WHAT THE TASK REQUIRES. Copy the records below exactly, leaving out every picture.

LISTED RECORDS.
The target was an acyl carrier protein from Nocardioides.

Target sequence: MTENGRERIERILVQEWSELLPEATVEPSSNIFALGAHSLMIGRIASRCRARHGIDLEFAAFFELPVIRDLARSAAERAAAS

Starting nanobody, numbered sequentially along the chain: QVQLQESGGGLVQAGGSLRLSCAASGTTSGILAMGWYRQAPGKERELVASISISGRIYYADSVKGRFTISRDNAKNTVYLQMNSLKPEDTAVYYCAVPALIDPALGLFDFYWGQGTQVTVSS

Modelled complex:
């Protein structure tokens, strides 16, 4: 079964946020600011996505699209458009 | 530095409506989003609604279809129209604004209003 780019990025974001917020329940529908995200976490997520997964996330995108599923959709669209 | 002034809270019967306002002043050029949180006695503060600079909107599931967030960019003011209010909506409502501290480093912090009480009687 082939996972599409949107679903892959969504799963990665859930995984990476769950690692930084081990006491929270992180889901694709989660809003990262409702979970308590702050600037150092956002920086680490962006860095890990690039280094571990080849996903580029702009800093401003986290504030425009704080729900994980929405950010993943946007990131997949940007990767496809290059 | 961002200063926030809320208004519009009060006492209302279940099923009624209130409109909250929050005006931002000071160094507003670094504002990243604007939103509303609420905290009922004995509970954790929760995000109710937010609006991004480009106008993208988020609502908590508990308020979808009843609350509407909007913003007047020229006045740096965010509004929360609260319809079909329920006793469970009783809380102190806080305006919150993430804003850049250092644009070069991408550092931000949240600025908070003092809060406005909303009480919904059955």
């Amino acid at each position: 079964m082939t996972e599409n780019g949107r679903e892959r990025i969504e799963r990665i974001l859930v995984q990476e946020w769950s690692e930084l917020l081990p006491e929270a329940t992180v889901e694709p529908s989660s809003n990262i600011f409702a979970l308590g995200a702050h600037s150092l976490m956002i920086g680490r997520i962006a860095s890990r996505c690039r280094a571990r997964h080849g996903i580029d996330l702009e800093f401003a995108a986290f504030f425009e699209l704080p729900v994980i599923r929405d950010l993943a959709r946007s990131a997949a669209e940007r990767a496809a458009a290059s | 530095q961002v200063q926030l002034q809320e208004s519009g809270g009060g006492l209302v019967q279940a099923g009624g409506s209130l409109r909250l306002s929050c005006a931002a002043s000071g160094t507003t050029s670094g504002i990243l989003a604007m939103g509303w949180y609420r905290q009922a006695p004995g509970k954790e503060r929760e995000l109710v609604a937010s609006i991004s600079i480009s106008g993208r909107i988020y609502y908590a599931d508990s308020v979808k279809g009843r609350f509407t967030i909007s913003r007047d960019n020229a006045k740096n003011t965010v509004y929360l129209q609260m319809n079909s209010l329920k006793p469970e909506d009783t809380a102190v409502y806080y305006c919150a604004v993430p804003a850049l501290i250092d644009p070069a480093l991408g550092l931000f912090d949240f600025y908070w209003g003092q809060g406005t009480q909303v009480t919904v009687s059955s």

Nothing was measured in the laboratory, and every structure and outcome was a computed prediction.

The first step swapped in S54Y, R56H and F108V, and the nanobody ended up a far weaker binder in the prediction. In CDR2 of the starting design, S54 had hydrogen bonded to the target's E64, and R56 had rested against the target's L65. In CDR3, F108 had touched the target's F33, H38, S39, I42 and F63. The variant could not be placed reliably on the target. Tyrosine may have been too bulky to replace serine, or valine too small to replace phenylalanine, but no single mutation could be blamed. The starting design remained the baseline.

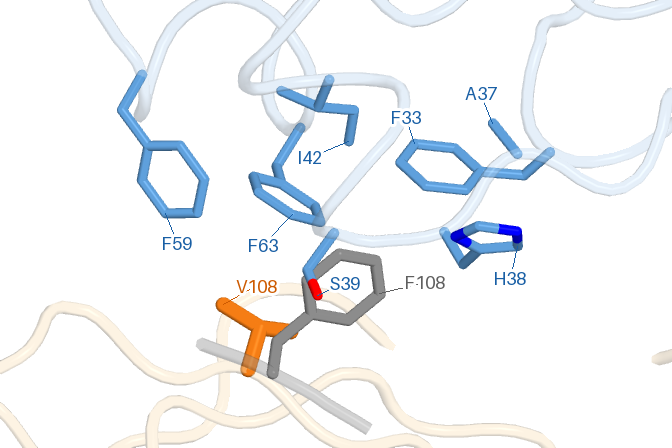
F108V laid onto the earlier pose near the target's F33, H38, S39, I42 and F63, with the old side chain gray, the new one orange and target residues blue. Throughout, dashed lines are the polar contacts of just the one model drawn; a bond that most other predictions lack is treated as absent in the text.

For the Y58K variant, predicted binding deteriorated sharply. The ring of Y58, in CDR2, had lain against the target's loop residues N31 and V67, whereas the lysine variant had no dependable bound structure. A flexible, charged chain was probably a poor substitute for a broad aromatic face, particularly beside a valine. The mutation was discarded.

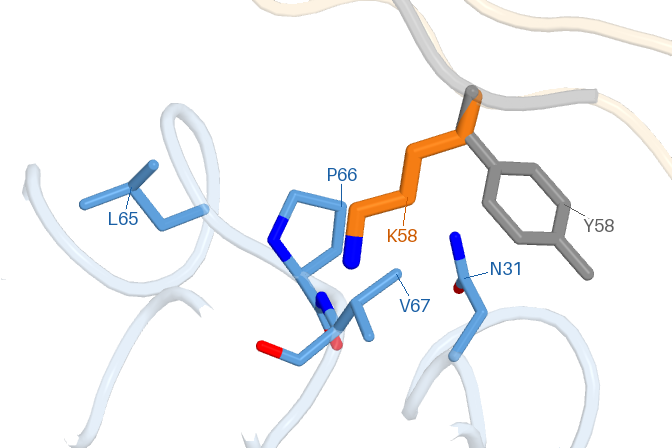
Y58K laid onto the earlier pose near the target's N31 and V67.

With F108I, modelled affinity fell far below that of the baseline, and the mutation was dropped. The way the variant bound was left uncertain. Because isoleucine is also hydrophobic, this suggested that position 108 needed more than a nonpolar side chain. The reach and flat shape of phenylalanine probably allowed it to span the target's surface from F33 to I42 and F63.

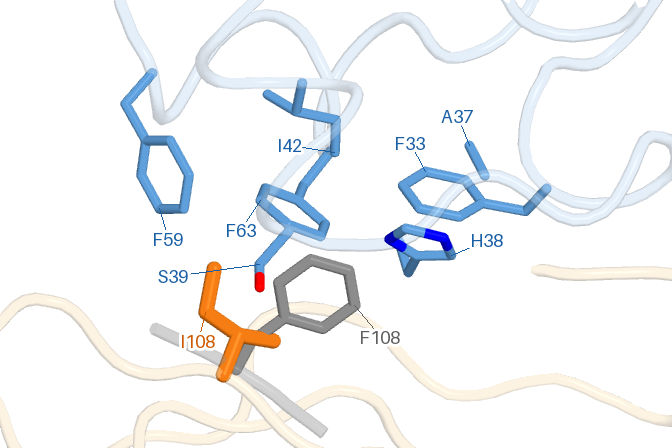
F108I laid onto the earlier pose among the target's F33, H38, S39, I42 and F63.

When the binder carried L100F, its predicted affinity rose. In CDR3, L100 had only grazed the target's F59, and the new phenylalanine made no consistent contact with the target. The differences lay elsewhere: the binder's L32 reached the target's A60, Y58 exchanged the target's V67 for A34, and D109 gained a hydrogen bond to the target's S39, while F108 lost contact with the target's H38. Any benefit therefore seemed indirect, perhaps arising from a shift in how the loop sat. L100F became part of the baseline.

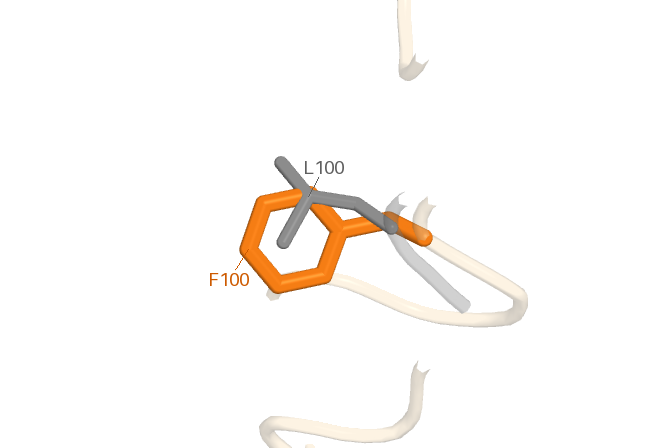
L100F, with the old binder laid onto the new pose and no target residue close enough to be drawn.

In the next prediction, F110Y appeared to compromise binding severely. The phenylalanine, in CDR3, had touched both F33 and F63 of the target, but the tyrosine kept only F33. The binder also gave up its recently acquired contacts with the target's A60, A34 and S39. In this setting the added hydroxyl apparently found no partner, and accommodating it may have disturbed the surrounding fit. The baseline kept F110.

EXPECTED ANSWER.
The target was an acyl carrier protein from Nocardioides.

Target sequence: MTENGRERIERILVQEWSELLPEATVEPSSNIFALGAHSLMIGRIASRCRARHGIDLEFAAFFELPVIRDLARSAAERAAAS

Starting nanobody, numbered sequentially along the chain: QVQLQESGGGLVQAGGSLRLSCAASGTTSGILAMGWYRQAPGKERELVASISISGRIYYADSVKGRFTISRDNAKNTVYLQMNSLKPEDTAVYYCAVPALIDPALGLFDFYWGQGTQVTVSS

Modelled complex:
């Protein structure tokens, strides 16, 4: 079964946020600011996505699209458009 | 530095409506989003609604279809129209604004209003 780019990025974001917020329940529908995200976490997520997964996330995108599923959709669209 | 002034809270019967306002002043050029949180006695503060600079909107599931967030960019003011209010909506409502501290480093912090009480009687 082939996972599409949107679903892959969504799963990665859930995984990476769950690692930084081990006491929270992180889901694709989660809003990262409702979970308590702050600037150092956002920086680490962006860095890990690039280094571990080849996903580029702009800093401003986290504030425009704080729900994980929405950010993943946007990131997949940007990767496809290059 | 961002200063926030809320208004519009009060006492209302279940099923009624209130409109909250929050005006931002000071160094507003670094504002990243604007939103509303609420905290009922004995509970954790929760995000109710937010609006991004480009106008993208988020609502908590508990308020979808009843609350509407909007913003007047020229006045740096965010509004929360609260319809079909329920006793469970009783809380102190806080305006919150993430804003850049250092644009070069991408550092931000949240600025908070003092809060406005909303009480919904059955």
């Amino acid at each position: 079964m082939t996972e599409n780019g949107r679903e892959r990025i969504e799963r990665i974001l859930v995984q990476e946020w769950s690692e930084l917020l081990p006491e929270a329940t992180v889901e694709p529908s989660s809003n990262i600011f409702a979970l308590g995200a702050h600037s150092l976490m956002i920086g680490r997520i962006a860095s890990r996505c690039r280094a571990r997964h080849g996903i580029d996330l702009e800093f401003a995108a986290f504030f425009e699209l704080p729900v994980i599923r929405d950010l993943a959709r946007s990131a997949a669209e940007r990767a496809a458009a290059s | 530095q961002v200063q926030l002034q809320e208004s519009g809270g009060g006492l209302v019967q279940a099923g009624g409506s209130l409109r909250l306002s929050c005006a931002a002043s000071g160094t507003t050029s670094g504002i990243l989003a604007m939103g509303w949180y609420r905290q009922a006695p004995g509970k954790e503060r929760e995000l109710v609604a937010s609006i991004s600079i480009s106008g993208r909107i988020y609502y908590a599931d508990s308020v979808k279809g009843r609350f509407t967030i909007s913003r007047d960019n020229a006045k740096n003011t965010v509004y929360l129209q609260m319809n079909s209010l329920k006793p469970e909506d009783t809380a102190v409502y806080y305006c919150a604004v993430p804003a850049l501290i250092d644009p070069a480093l991408g550092l931000f912090d949240f600025y908070w209003g003092q809060g406005t009480q909303v009480t919904v009687s059955s």

Nothing was measured in the laboratory, and every structure and outcome was a computed prediction.

The first step swapped in S54Y, R56H and F108V, and the nanobody ended up a far weaker binder in the prediction. In CDR2 of the starting design, S54 had hydrogen bonded to the target's E64, and R56 had rested against the target's L65. In CDR3, F108 had touched the target's F33, H38, S39, I42 and F63. The variant could not be placed reliably on the target. Tyrosine may have been too bulky to replace serine, or valine too small to replace phenylalanine, but no single mutation could be blamed. The starting design remained the baseline.

F108V laid onto the earlier pose near the target's F33, H38, S39, I42 and F63, with the old side chain gray, the new one orange and target residues blue. Throughout, dashed lines are the polar contacts of just the one model drawn; a bond that most other predictions lack is treated as absent in the text.

For the Y58K variant, predicted binding deteriorated sharply. The ring of Y58, in CDR2, had lain against the target's loop residues N31 and V67, whereas the lysine variant had no dependable bound structure. A flexible, charged chain was probably a poor substitute for a broad aromatic face, particularly beside a valine. The mutation was discarded.

Y58K laid onto the earlier pose near the target's N31 and V67.

With F108I, modelled affinity fell far below that of the baseline, and the mutation was dropped. The way the variant bound was left uncertain. Because isoleucine is also hydrophobic, this suggested that position 108 needed more than a nonpolar side chain. The reach and flat shape of phenylalanine probably allowed it to span the target's surface from F33 to I42 and F63.

F108I laid onto the earlier pose among the target's F33, H38, S39, I42 and F63.

When the binder carried L100F, its predicted affinity rose. In CDR3, L100 had only grazed the target's F59, and the new phenylalanine made no consistent contact with the target. The differences lay elsewhere: the binder's L32 reached the target's A60, Y58 exchanged the target's V67 for A34, and D109 gained a hydrogen bond to the target's S39, while F108 lost contact with the target's H38. Any benefit therefore seemed indirect, perhaps arising from a shift in how the loop sat. L100F became part of the baseline.

L100F, with the old binder laid onto the new pose and no target residue close enough to be drawn.

In the next prediction, F110Y appeared to compromise binding severely. The phenylalanine, in CDR3, had touched both F33 and F63 of the target, but the tyrosine kept only F33. The binder also gave up its recently acquired contacts with the target's A60, A34 and S39. In this setting the added hydroxyl apparently found no partner, and accommodating it may have disturbed the surrounding fit. The baseline kept F110.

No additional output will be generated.